### Aim of the exercise:
Write only the count of lines that hold the word "QVEEIVAVLLSDDEQEVRLPLADGSTLELVLSPDSDEIPPPFRDLWDAFAAVFYHDPDADPDDPPEAVDARRRRIARRFARFLLAQAASL" in the listing.

- - - - - - -

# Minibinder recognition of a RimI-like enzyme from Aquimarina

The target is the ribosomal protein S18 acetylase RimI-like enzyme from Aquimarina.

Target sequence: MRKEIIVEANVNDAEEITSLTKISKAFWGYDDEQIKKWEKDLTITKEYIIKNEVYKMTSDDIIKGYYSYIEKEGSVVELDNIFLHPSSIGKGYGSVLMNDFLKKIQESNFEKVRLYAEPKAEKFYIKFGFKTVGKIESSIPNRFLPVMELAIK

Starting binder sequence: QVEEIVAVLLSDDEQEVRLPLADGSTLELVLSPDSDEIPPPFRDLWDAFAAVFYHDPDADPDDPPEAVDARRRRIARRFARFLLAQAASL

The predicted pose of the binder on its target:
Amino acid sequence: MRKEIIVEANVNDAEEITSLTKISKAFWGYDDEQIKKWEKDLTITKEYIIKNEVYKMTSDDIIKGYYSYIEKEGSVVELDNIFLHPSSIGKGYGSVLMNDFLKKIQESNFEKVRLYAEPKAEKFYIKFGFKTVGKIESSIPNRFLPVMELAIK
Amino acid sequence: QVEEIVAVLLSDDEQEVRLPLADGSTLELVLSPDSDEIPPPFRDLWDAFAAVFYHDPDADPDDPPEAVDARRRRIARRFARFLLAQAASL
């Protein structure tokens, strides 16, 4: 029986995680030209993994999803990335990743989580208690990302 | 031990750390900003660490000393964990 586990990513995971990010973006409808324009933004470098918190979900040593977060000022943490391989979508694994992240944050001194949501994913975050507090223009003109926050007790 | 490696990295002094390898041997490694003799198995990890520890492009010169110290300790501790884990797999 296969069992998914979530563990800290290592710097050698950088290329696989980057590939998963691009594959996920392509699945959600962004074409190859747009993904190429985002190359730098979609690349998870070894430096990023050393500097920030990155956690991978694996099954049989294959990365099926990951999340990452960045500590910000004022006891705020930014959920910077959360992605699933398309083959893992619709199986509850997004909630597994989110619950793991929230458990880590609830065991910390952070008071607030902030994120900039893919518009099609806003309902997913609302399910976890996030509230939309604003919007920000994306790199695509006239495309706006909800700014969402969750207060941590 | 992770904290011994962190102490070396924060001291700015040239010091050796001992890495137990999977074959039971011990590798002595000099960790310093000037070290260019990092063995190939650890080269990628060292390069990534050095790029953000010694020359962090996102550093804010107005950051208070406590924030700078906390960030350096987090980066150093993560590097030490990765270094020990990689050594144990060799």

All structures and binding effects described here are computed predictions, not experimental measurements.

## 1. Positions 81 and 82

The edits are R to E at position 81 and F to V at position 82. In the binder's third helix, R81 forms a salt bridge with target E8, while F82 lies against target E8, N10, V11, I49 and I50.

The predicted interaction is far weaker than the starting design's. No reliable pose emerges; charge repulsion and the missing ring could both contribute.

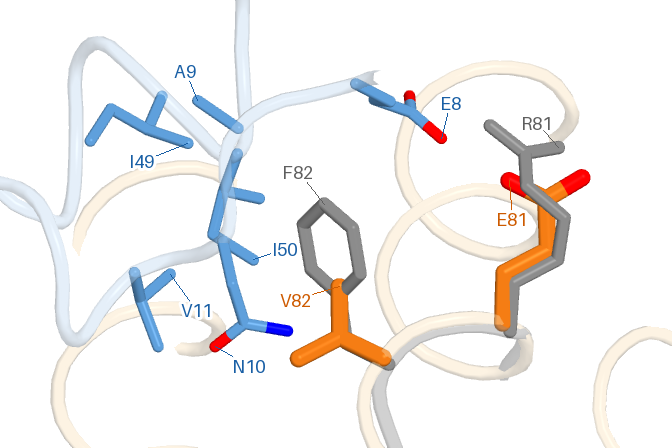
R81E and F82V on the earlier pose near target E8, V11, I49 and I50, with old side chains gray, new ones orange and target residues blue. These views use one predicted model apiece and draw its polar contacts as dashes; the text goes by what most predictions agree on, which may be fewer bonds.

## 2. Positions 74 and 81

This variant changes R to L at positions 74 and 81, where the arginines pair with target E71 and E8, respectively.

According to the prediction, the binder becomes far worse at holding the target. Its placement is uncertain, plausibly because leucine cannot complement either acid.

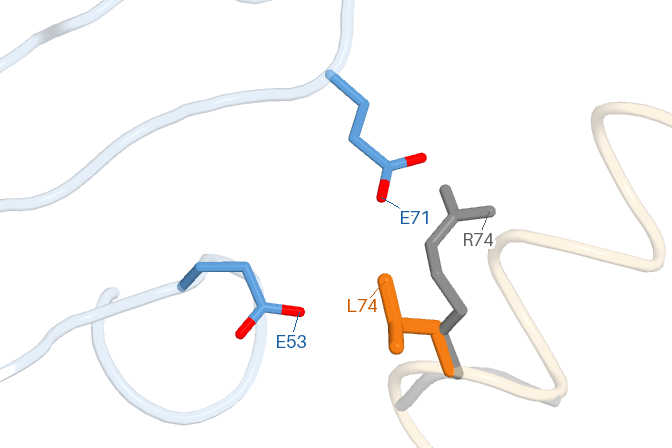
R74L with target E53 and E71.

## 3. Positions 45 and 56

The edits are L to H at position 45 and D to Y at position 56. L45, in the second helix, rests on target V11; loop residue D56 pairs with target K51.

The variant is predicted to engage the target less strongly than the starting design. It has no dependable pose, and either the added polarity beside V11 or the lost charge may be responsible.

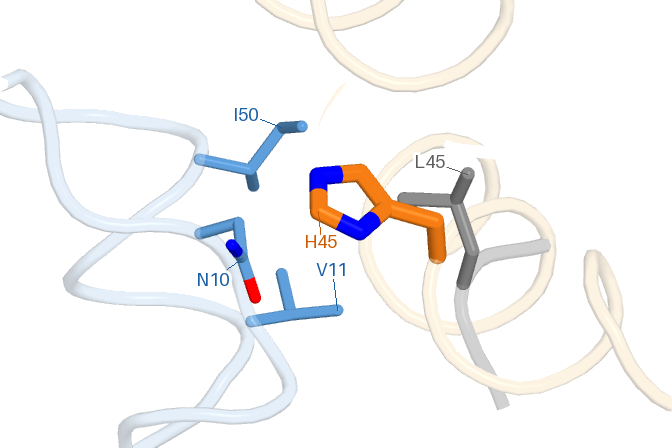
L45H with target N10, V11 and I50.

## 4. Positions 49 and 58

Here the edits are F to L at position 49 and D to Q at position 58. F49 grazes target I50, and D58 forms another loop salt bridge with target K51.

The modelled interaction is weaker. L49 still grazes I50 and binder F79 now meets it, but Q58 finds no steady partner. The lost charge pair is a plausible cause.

- - - - - - -

### Exercise output:
2